那双因为盛怒和吐血而布满猩红血丝的眼睛,此刻如同两口深不见底、翻涌着岩浆的寒潭,死死地钉在了朱允熥身上。
没有立刻暴怒,没有厉声呵斥。
但那目光中蕴含的压迫感、冰冷感、以及一种被至亲之人公然忤逆背叛的极致痛楚和暴虐,比任何咆哮都更让人心悸。
整个奉天殿,落针可闻,只有老朱粗重而压抑的呼吸声,以及朱允熥因为狂奔和激动而尚未平复的喘息。
死寂。
令人室息的死寂。
时间仿佛被拉长,每一秒都象刀子在所有人神经上刮过。
终于,老朱开口了。
声音出乎意料地平静,平静得可怕,仿佛暴风雨前最后一丝凝固的空气:“你————刚才说什么?”
“咱没听清。”
“再说一遍。”
每一个字,都象冰珠子,砸在光滑的金砖地上,带着回音,也带着能将人灵魂冻裂的寒意。
朱允熥站在殿门口,逆光让他的面容有些模糊,但身形却挺得笔直,甚至因为激动和决绝而微微颤斗。

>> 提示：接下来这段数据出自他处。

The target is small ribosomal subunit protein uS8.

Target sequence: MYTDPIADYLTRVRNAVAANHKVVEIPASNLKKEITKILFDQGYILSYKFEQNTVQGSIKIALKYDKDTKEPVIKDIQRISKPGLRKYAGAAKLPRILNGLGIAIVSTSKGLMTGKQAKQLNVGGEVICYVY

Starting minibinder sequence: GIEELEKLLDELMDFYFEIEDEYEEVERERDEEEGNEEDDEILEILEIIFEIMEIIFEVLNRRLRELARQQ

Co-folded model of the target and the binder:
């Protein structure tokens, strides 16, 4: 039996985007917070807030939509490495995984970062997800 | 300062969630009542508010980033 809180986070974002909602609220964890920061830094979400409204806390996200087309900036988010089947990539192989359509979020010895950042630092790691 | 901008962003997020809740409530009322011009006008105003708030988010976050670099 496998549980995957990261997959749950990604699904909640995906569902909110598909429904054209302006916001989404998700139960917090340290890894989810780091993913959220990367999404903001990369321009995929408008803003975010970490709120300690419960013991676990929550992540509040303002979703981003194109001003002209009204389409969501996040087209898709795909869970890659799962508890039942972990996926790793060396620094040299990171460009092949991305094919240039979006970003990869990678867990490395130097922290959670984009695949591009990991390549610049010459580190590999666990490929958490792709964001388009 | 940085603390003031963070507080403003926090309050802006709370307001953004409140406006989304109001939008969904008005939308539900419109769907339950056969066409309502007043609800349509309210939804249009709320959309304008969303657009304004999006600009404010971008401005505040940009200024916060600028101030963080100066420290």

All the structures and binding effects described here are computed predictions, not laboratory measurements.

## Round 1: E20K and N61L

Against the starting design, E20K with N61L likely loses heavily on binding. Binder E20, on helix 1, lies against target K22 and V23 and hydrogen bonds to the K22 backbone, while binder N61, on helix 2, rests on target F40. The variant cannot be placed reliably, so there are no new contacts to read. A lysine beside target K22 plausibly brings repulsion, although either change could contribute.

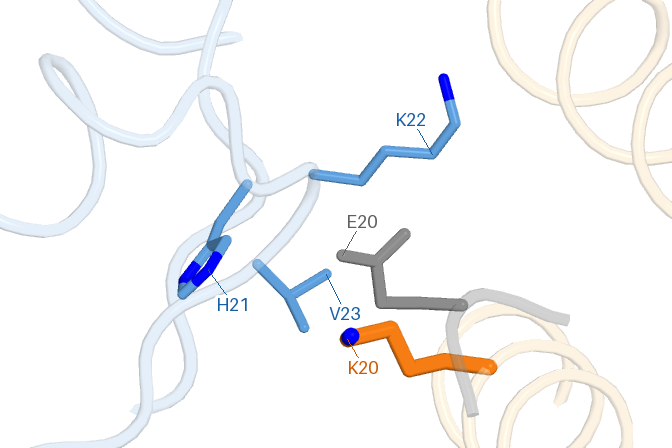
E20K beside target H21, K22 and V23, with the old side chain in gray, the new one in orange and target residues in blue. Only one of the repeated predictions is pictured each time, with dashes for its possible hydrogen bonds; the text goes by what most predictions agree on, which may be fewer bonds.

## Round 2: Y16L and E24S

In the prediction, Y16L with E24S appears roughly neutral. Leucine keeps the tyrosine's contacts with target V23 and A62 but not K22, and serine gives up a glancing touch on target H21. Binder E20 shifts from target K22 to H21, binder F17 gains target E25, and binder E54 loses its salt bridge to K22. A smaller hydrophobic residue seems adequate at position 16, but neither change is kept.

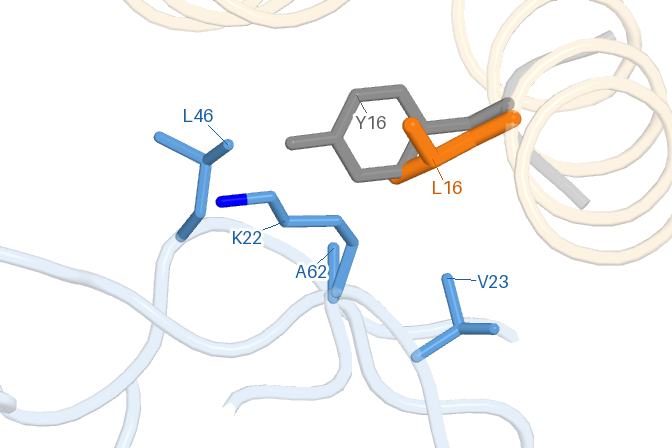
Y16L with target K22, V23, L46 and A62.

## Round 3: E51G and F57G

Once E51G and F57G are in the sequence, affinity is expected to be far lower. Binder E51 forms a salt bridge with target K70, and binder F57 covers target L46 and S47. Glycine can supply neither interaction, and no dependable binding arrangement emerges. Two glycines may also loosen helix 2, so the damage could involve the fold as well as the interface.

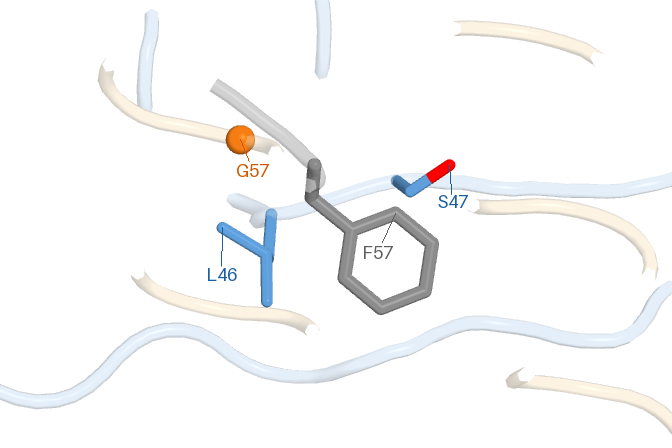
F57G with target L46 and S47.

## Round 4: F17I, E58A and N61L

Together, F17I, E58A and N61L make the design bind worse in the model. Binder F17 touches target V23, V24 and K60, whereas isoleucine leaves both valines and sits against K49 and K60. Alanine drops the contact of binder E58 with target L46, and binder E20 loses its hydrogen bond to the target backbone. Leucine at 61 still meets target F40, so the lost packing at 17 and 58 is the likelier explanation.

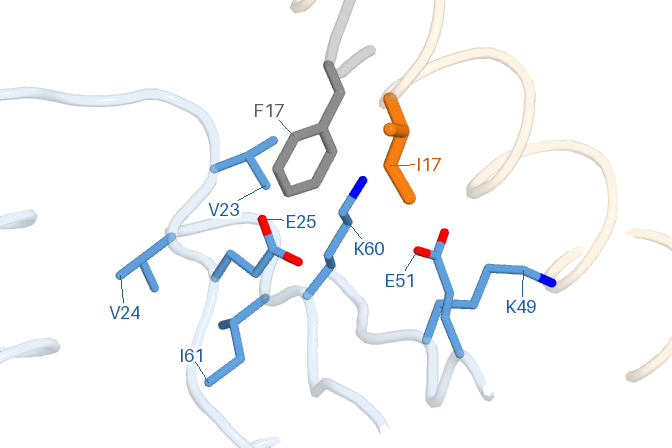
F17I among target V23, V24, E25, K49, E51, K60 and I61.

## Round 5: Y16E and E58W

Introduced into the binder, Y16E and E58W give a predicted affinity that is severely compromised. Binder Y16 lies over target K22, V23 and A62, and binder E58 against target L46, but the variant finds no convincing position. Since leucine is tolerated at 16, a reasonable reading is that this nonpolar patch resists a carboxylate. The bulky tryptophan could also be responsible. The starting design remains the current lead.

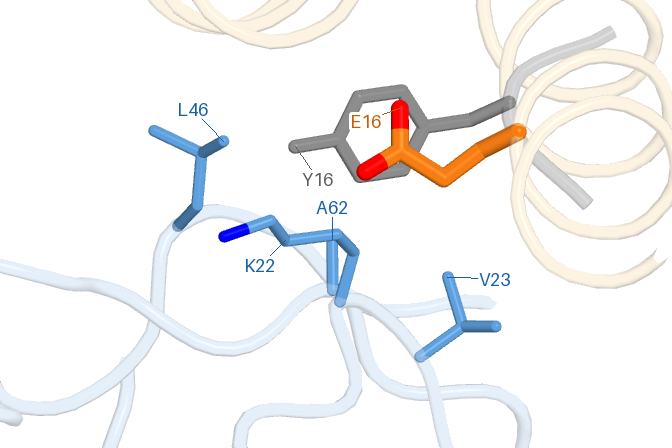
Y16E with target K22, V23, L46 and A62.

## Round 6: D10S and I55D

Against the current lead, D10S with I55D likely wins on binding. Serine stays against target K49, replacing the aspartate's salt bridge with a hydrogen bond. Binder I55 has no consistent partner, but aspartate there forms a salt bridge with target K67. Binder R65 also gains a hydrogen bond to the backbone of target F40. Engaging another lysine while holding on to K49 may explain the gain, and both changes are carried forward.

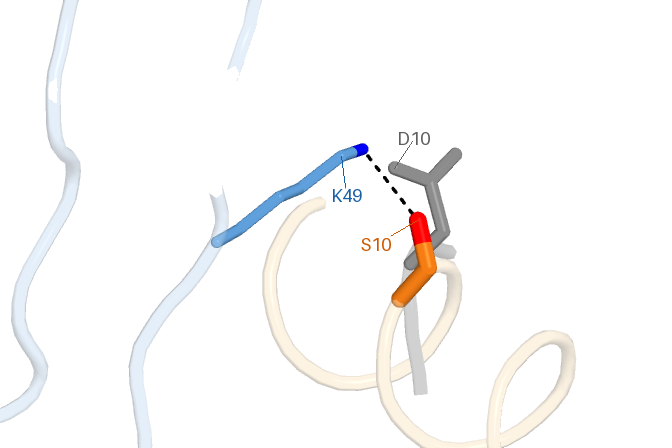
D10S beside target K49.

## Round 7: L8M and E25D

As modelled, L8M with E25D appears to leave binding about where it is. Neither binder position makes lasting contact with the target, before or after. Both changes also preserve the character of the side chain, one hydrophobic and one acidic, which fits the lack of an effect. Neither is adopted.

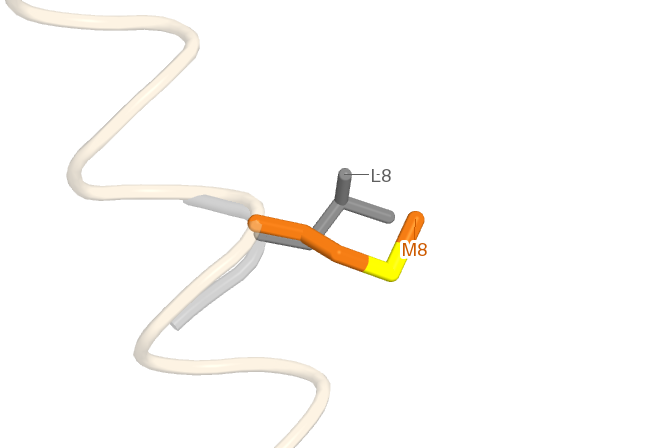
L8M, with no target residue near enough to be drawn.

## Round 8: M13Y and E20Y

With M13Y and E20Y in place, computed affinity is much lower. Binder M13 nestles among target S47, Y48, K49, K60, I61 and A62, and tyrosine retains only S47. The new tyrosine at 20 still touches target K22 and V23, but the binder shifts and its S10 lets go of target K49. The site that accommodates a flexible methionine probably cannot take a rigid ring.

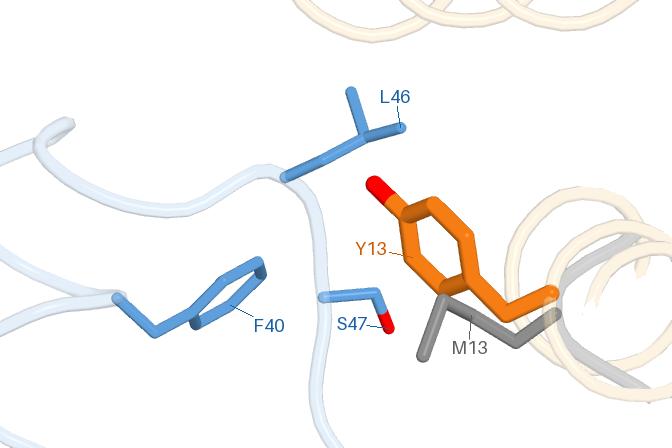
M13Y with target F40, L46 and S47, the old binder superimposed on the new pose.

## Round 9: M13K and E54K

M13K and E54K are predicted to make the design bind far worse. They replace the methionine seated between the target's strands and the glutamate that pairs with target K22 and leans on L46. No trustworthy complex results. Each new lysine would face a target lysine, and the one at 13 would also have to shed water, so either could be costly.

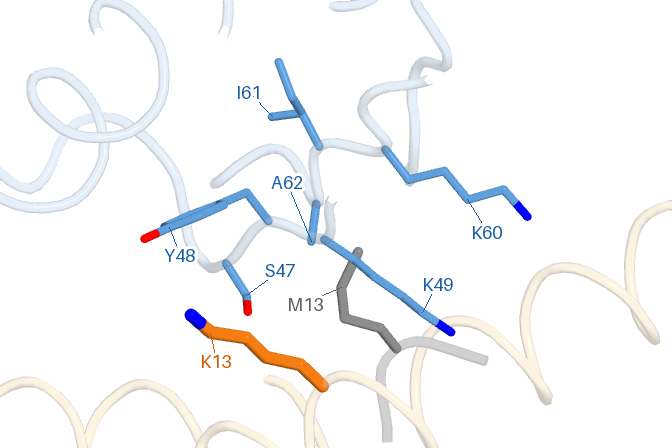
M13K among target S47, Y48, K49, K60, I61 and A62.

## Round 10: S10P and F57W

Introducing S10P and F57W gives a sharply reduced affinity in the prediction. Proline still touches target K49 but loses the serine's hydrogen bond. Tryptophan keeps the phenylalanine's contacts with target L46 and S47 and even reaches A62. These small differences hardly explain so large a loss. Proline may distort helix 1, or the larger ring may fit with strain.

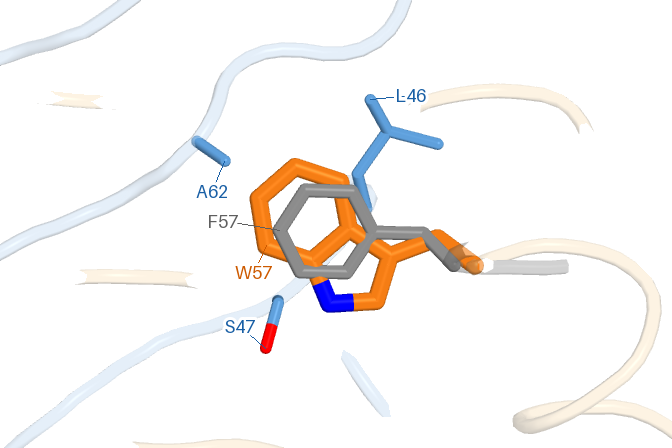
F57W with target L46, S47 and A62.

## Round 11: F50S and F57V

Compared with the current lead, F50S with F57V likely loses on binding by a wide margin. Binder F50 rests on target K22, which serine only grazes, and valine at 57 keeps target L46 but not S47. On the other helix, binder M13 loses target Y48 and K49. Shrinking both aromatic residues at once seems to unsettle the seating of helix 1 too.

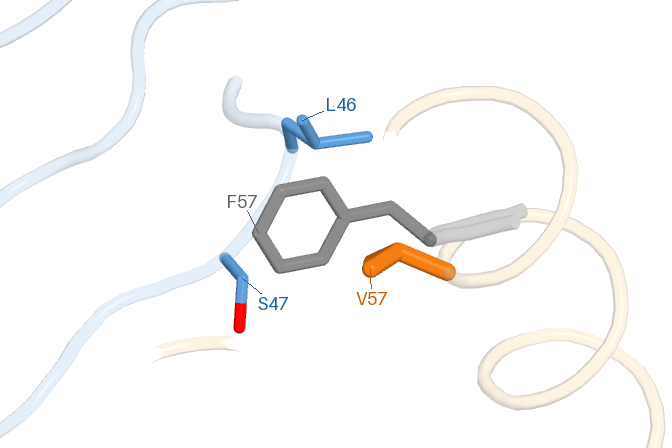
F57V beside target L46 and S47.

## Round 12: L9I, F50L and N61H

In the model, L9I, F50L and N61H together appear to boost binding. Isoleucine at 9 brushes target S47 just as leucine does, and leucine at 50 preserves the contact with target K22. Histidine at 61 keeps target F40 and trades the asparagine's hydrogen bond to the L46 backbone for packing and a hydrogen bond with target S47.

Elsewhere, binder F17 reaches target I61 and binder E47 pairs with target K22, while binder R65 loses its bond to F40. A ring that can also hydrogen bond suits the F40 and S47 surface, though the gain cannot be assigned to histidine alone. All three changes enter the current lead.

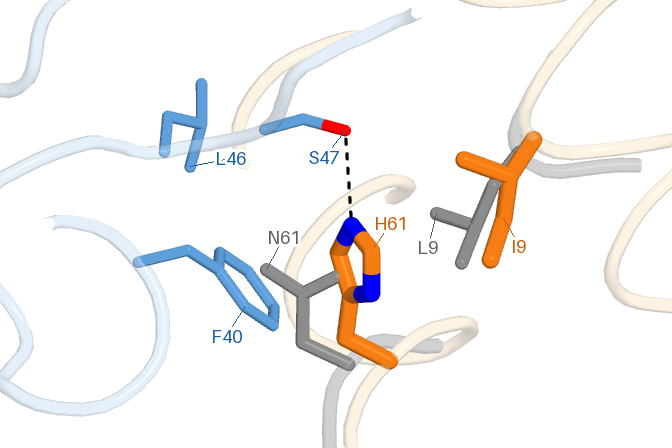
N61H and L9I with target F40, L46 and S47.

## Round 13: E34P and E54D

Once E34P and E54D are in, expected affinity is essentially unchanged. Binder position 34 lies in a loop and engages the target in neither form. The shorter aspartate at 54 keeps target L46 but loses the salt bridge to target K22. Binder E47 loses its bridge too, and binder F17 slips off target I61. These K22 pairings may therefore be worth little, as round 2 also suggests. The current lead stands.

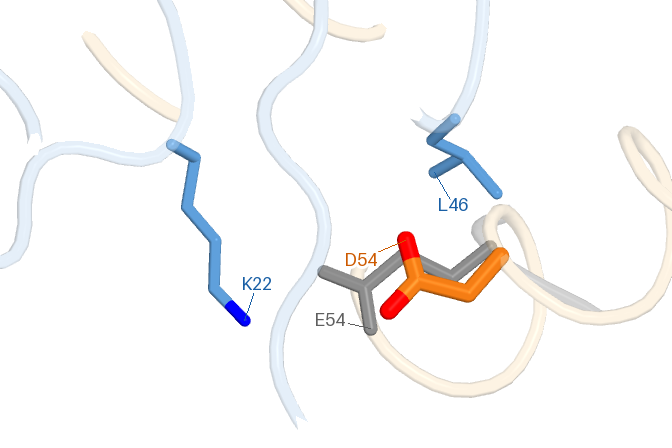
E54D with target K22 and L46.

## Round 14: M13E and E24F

他能感受到那来自御座、如同实质般的冰冷目光,能感受到满殿文武或惊骇、或嘲弄、或担忧、或幸灾乐祸的注视。
压力如山。
但他胸膛中那股炽热到近乎疼痛的执念,支撑着他没有退缩。
他深吸一口气,强迫自己迎向老朱那可怕的目光,声音因为紧张而有些发颤,却异常清淅,一字一句地重复:“孙儿说——”
“请皇爷爷,刀下留人!”
“谁要杀张飙张先生一””
他顿了一下,喉咙滚动,用尽全身力气,吼出了后半句:“先从我朱允熥的尸体上踏过去!”
“哗——!”
虽然早有预料,但当朱允熥真的当着皇帝和满朝文武的面,将这句大逆不道、近乎决裂的话再次吼出时,奉天殿内还是响起了一片压抑不住的骚动和惊呼。
“狂妄!”
“放肆!简直无法无天!”
“三殿下!您怎能如此对陛下说话!”
“为了一个谤君辱祖的狂徒,您连君臣纲常、祖孙亲情都不要了吗?!”
反应最快、声音最大的,依旧是江南文官集团。
袁泰、方孝孺等人又惊又怒。
他们刚刚还在为即将铲除张飙这个心腹大患而兴奋,转眼间却杀出朱允熥这个程咬金,而且是以如此激烈、如此不留馀地的姿态。
这打乱了他们的节奏,更让他们感到了威胁。
朱允熥此举,无疑是将自己与张飙彻底捆绑在了一起。
若让他闹成,张飙未必能立刻死,而朱允熥这个他们从未放在眼里的顽劣”皇孙,恐怕会借此进入皇帝,甚至朝野的视野。
这是他们绝对不能容忍的。
必须立刻将这股苗头掐灭。
将朱允熥也打成张飙的同党。
“陛下!三殿下年幼无知,定是受了张飙那奸贼的蛊惑!”
袁泰立刻出列,痛心疾首:“张飙谤君辱祖,罪证确凿!三殿下不思为君父分忧,反为奸贼张目,甚至口出狂言,以死相胁!此乃大不孝!大不忠!”